Les liens avec les épiceries ne sont pas les premiers accords de ce type avec Uber Eats. La société avait déjà conclu des partenariats avec un supermarché en Australie (Coles) et la marque Costcutter au Royaume-Uni, où environ 600 dépanneurs indépendants sont proposés via son application.

Uber Eats permet également aux dépanneurs indépendants des pays du monde de s’afficher sur son application.
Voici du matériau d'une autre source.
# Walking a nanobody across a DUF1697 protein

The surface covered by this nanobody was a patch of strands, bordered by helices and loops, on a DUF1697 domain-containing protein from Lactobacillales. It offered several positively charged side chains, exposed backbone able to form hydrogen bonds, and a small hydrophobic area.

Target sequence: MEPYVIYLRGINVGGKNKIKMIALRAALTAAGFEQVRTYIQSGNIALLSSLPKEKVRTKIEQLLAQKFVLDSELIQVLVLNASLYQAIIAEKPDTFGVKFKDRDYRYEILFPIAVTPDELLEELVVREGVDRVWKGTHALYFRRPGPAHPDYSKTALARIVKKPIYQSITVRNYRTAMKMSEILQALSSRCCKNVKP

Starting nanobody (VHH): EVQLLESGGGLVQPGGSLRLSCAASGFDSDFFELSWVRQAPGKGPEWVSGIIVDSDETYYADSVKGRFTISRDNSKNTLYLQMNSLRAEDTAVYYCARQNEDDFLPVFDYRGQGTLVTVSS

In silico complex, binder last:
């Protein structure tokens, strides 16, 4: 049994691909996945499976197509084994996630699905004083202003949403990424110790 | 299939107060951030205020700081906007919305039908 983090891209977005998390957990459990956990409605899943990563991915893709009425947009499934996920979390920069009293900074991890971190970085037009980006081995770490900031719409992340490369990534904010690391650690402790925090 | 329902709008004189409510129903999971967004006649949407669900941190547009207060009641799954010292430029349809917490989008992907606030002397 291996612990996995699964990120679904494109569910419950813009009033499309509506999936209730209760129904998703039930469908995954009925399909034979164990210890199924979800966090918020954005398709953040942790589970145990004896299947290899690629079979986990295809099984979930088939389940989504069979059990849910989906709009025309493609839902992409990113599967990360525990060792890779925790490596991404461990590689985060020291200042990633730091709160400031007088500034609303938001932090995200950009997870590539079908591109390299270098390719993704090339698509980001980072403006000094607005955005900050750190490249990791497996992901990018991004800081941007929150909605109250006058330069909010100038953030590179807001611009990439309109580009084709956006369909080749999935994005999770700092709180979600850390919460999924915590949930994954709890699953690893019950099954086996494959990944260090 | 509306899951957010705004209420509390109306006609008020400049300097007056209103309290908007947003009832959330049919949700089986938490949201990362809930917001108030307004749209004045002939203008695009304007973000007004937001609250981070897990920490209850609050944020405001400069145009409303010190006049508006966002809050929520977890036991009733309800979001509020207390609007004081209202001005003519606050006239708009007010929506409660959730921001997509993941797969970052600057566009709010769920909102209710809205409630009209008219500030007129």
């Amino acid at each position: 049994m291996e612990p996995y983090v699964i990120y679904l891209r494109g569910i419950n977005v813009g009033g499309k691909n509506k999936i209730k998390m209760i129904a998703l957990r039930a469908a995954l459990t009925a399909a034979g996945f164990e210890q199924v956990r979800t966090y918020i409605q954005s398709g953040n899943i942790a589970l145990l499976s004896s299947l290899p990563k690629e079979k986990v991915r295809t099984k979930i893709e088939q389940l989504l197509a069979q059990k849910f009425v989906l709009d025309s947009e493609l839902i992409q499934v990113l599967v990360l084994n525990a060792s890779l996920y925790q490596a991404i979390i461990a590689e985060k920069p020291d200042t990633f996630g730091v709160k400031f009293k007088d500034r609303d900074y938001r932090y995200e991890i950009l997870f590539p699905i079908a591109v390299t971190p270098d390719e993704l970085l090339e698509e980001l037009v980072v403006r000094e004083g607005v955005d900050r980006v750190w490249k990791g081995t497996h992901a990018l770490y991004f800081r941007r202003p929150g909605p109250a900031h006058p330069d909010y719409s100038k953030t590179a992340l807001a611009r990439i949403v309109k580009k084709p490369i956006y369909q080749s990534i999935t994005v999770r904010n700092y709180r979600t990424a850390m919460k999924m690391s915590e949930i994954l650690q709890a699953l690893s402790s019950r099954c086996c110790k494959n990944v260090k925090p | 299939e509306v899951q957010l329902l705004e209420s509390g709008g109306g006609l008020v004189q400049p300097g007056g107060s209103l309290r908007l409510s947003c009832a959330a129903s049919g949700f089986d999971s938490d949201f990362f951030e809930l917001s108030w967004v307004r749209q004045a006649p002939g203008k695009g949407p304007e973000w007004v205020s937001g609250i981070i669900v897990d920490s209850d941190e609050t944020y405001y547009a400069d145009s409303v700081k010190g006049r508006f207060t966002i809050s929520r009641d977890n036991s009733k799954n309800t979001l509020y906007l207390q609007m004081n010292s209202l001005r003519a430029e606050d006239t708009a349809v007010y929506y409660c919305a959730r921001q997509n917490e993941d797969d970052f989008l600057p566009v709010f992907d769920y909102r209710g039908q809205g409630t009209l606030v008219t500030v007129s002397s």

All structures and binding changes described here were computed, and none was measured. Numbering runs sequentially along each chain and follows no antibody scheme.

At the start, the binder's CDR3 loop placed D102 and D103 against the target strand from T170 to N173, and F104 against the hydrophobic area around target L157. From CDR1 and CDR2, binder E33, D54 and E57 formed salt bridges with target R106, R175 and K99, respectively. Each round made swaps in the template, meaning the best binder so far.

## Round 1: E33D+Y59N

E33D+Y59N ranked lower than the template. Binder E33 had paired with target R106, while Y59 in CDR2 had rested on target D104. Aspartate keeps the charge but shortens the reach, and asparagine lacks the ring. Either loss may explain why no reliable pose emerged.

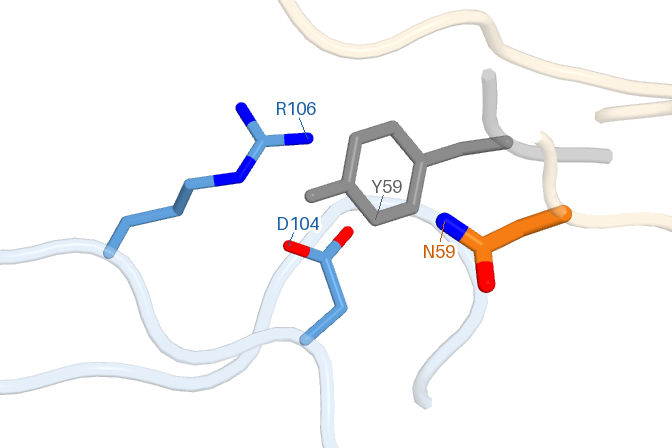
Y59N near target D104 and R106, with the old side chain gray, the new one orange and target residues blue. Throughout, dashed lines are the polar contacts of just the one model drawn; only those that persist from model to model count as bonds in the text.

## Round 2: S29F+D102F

Cependant, les derniers rapprochements ont mis plus de viande de marque sur l’os de son offre d’épicerie en Europe et en Amérique latine – avec le Le rapprochement de Carrefour en France marque son premier partenariat avec un grand supermarché en Europe.

Il convient de noter que Glovo, rival espagnol de la livraison de produits alimentaires, a déjà un partenariat de livraison de produits alimentaires avec le géant français des supermarchés sur les marchés de son pays d’origine, ce qui explique probablement pourquoi Uber Eats a opté pour un autre partenaire en Espagne.

Lorsqu’on lui a demandé s’il souhaitait étendre ses livraisons d’épicerie sur d’autres marchés touchés par l’urgence de santé publique, Uber Eats nous a dit qu’il explorait les possibilités de partenariat avec davantage de supermarchés, de dépanneurs et d’autres détaillants dans le monde.

Dans le cadre de sa réponse à la menace posée par la pandémie de COVID-19, la société a commuté toutes les livraisons sans contact par défaut – avec des commandes laissées à la porte ou selon les instructions d’un utilisateur.

Deliveroo et Glovo en Europe optent pour la livraison sans contact pendant la pandémie de COVID-19

Il nous a également indiqué qu’il fournissait aux chauffeurs et aux livreurs un accès au désinfectant pour les mains, aux gants et aux lingettes désinfectantes, dès qu’ils seront disponibles. Et a déclaré qu’il fournissait aux utilisateurs de ses applications des conseils sur les meilleures pratiques d’hygiène et la limitation de la propagation du virus.

Uber Eats a déjà déclaré qu’elle fournirait un soutien financier de 14 jours aux chauffeurs et aux livreurs qui reçoivent un diagnostic de COVID-19 ou qui sont personnellement mis en quarantaine par une autorité de santé publique en raison de leur risque de propagation du virus, le montant étant basé sur leurs gains moyens au cours des six derniers mois ou moins.

La politique doit être révisée le 6 avril.

Traduit de l’anglais de https://techcrunch.com/2020/04/01/uber-eats-beefs-up-its-grocery-delivery-offer-as-covid-19-lockdowns-continue/

Laisser un commentaire

Votre adresse e-mail ne sera pas publiée.